Deze namiddag, rond vijf uur toen mijn laatste virtuele vergadering erop zat, trok ik mijn wandelschoenen aan (ik werkte vandaag thuis) en nam de onzichtbare mee voor een rondje Linge. Onderweg zag ik enkele bomen die ofwel met de bijl omgehakt waren, ofwel door een bever omvergeknaagd. Zou het kunnen? Een bever in de Linge? Misschien ligt er binnenkort wel een dam voor onze deur.
Een kleine kilometer verder stond een uitkijkstoel op hoge poten in het riet. Zo te zien al langer dan vandaag, maar eerlijk gezeg had ik dit kunstwerk nog niet eerder opgemerkt. De bevers blijkbaar ook niet. Tenzij het hout met beverafwerend materiaal is behandeld. Dat zou natuurlijk ook kunnen.
Om mijn bijbelkennis wat bij te spijkeren lees ik regelmatig een stukje in dit ‘boek der boeken’.
Als Laban het huis verlaat om zijn schapen te gaan scheren, neemt Jakob met zijn gezin van de gelegenheid gebruik en ze vertrekken stiekem met een groot gevolg naar zijn vader Isaak in Kanaän. In de gauwigheid steelt Rachel ook nog even de godenbeeldjes van haar vader Laban. Een zoveelste streek van wat binnen deze familie niet langer als een verrassing gezien mag worden. Want nogmaals voor de duidelijkheid, Laban is de broer van Rebekka, die op haar beurt de vrouw is van Isaak en de moeder van Jakob.
Het is pas na een paar dagen dat Laban erachter komt dat Jakob gevlucht is. Zonder aarzelen zet Laban de achtervolging in.

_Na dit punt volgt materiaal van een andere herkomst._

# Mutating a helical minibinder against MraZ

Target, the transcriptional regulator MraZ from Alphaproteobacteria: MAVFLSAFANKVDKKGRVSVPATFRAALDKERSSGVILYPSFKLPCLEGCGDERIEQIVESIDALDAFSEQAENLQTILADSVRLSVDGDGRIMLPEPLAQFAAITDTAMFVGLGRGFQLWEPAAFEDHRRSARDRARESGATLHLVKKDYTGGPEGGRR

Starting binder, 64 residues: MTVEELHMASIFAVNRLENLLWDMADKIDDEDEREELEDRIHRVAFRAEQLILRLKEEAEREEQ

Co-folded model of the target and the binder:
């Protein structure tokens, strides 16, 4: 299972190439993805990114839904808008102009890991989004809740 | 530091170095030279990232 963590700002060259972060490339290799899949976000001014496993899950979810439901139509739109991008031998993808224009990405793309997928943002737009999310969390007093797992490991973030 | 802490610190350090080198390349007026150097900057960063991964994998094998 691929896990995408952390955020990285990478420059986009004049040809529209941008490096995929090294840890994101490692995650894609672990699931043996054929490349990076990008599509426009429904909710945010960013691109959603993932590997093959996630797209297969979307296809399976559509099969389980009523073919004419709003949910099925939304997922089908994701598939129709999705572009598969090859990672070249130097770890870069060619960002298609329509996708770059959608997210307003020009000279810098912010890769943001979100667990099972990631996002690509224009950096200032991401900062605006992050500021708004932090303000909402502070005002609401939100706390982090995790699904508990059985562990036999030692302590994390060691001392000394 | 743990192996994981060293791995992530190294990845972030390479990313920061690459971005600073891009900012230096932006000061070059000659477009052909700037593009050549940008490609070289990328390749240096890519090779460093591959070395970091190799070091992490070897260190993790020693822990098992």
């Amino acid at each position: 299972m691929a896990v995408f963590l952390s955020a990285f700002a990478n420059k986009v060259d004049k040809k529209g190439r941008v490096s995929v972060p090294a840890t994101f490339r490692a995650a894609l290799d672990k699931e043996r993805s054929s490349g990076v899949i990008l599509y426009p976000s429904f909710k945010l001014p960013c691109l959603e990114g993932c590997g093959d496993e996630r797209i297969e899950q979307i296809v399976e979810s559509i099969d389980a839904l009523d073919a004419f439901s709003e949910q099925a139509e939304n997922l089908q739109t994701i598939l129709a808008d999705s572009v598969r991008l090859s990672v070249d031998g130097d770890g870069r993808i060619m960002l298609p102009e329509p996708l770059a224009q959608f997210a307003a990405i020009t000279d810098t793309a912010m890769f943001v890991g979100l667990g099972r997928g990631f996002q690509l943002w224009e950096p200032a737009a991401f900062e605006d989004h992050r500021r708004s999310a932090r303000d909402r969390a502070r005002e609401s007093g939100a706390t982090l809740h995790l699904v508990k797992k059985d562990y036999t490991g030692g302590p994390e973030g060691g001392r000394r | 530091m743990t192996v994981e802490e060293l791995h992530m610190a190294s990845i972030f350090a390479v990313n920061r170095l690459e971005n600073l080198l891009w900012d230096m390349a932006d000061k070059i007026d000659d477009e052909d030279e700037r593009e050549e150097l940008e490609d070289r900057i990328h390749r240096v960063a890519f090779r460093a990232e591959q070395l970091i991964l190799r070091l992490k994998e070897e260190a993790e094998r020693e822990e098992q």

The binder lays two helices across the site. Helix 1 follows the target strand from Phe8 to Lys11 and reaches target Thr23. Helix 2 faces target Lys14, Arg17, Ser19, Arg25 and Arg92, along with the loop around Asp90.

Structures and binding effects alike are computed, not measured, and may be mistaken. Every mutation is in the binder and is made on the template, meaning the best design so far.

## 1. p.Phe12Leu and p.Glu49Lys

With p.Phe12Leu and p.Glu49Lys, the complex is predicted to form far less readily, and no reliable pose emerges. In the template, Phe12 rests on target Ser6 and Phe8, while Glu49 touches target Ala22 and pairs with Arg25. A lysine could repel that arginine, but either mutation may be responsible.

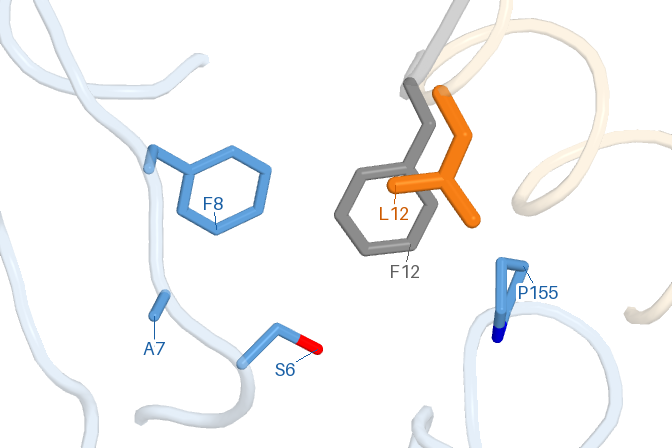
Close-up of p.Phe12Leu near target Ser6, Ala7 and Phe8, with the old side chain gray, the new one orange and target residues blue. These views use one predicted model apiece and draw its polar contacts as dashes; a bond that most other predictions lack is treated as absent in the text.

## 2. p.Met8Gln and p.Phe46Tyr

Toen hij hen bijna had ingehaald verschijnt hem ’s nachts in een droom God, de HEER. Deze waarschuwt dat hij Jakob geen strobreed in de weg mag leggen. Je vraagt je af waarom.
Wanneer Laban dan eindelijk Jakob met zijn gevolg heeft ingehaald overlaadt hij hem met verwijten (waarbij hij misschien gemakshalve vergeten is hoe hij zelf Jakob diverse malen heeft bedrogen). Maar, zo voegt hij eraan toe, omdat God zich ermee bemoeit heeft zal hij verder niets doen. Alleen wil hij wel weten wie zijn godsbeeldjes heeft gestolen en waar ze zijn.
Jakob, die niet weet dat Rachel ze heeft ontvreemd, geeft aan dat Laban het hele kamp mag onderzoeken en als hij de beeldjes weet te vinden dat de dader niet in leven mag blijven. Laban gaat met zijn verwanten op zoek. Maar hoe goed ze hun best ook doen, nergens vinden ze beeldjes. Wanneer ze als laatste bij de tent van Rachel komen heeft die inmiddels de beeldjes verstopt in een kameelzadel waarop ze blijft zitten, omdat ze veinst ongesteld te zijn, terwijl haar vader alles overhoop haalt. Ook nu weer tevergeefs.